Das einzige, was dabei helfen kann Konflikte zu minimieren und dem Team die nötige Sicherheit zu geben auch aus Tiefs wieder herauszukommen, ist Aufklärung über das was auf sie zukommen kann und wird. Wenn jeder weiß, dass Rückschläge, Meinungsverschiedenheiten und ein Wechsel von produktiven, euphorischen Phasen mit demotivierenden Erlebnissen dazu gehören und keineswegs ein Zeichen für ein schlecht funktionierendes Team sind, dann stärkt das die Selbstheilungskräfte für ein Team enorm. Selbst im Nachhinein werden die Tiefs dann nicht als zwischenzeitliche Phasen der Schwäche, sondern als hilfreiche und wichtige Elemente im Erfolgsprozess wahrgenommen. Das ist eine essentielle Voraussetzung dafür, dass die Selbstwirksamkeitserwartung bezüglich zukünftiger Aufgaben wächst.

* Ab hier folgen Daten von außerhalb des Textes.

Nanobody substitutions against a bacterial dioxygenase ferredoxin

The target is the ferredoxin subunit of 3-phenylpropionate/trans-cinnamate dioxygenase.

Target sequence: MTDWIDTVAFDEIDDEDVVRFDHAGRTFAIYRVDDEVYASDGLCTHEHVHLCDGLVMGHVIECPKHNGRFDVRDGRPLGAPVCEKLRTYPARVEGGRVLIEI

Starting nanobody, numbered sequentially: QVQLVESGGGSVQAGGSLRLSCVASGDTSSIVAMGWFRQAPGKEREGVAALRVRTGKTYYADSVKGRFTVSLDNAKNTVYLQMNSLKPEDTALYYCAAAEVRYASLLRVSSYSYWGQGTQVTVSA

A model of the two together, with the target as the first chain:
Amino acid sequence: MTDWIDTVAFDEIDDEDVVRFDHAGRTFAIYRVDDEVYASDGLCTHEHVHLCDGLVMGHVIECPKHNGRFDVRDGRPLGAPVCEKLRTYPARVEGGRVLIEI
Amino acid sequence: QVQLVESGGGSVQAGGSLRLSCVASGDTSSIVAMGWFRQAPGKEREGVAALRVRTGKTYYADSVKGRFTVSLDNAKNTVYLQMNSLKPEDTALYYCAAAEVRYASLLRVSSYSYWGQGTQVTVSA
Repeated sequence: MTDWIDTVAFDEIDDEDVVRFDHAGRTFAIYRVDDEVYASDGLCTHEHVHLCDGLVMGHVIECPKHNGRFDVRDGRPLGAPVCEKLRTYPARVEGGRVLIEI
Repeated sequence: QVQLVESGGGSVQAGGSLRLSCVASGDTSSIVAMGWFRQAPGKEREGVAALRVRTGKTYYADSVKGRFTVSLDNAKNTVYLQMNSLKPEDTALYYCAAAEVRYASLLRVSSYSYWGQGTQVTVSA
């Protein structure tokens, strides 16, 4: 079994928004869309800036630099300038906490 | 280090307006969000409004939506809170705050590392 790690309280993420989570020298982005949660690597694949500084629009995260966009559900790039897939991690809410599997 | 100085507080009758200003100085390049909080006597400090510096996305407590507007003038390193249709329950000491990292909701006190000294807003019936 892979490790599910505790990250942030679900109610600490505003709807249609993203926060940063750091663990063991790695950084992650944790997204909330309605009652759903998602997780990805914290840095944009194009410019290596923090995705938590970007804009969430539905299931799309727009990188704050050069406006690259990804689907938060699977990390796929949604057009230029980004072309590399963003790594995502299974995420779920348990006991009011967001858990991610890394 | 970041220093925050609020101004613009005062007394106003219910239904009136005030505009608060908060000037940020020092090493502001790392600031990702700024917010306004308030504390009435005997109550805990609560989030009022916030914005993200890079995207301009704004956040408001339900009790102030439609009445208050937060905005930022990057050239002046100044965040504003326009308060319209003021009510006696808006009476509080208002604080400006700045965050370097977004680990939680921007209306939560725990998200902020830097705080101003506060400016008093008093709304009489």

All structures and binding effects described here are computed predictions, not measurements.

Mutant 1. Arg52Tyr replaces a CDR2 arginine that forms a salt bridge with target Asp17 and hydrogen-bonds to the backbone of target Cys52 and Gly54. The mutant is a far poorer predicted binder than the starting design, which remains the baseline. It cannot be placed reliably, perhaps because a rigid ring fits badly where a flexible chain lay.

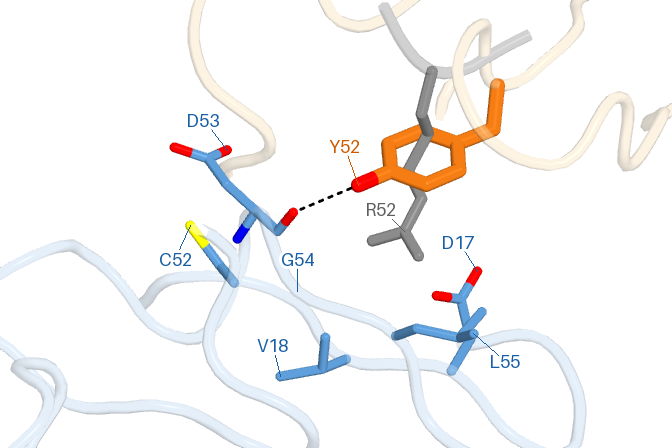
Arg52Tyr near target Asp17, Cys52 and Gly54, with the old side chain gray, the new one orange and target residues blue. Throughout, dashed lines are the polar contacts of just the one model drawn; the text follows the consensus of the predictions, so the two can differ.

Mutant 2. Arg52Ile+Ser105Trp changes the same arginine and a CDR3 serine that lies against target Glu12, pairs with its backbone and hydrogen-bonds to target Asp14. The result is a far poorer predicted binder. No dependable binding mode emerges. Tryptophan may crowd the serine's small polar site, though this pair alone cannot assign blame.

Noch besser ist es natürlich diesen wiederkehrenden Prozess unter Anleitung zu erleben und zwar möglichst bei einer Aufgabe, die zwar ernst genommen wird, aber nicht existenzbedrohend für Unternehmen oder Einzelpersonen sind. Das bedeutet ein Teamtrainer schafft einen geschützten Raum und eine dem Team angemessene Aufgabe, die alle Phasen herausarbeitet, was eine gewisse Erfahrung benötigt. In Reflexionsrunden können psychologische Hintergründe erklärt und Intentionen der einzelnen Teilnehmer erfragt werden. Jeder kann für sich sinnvolle Lösungen erarbeiten und austesten um aus kritischen Teamphasen herauszukommen und im „Ernstfall“ die nötige Resilienz gegenüber Rückschritten zu an den Tag legen zu können. Teams, die auch im mitten im Storming handlungsfähig bleiben und wissen, dass sie so etwas schon einmal gut gemeistert haben, gelangen viel schneller wieder in zielführende Phasen in denen sich die Gedanken um ihr Projekt, ihre Produkte oder ihre Kunden drehen und nicht nur um das Team selbst.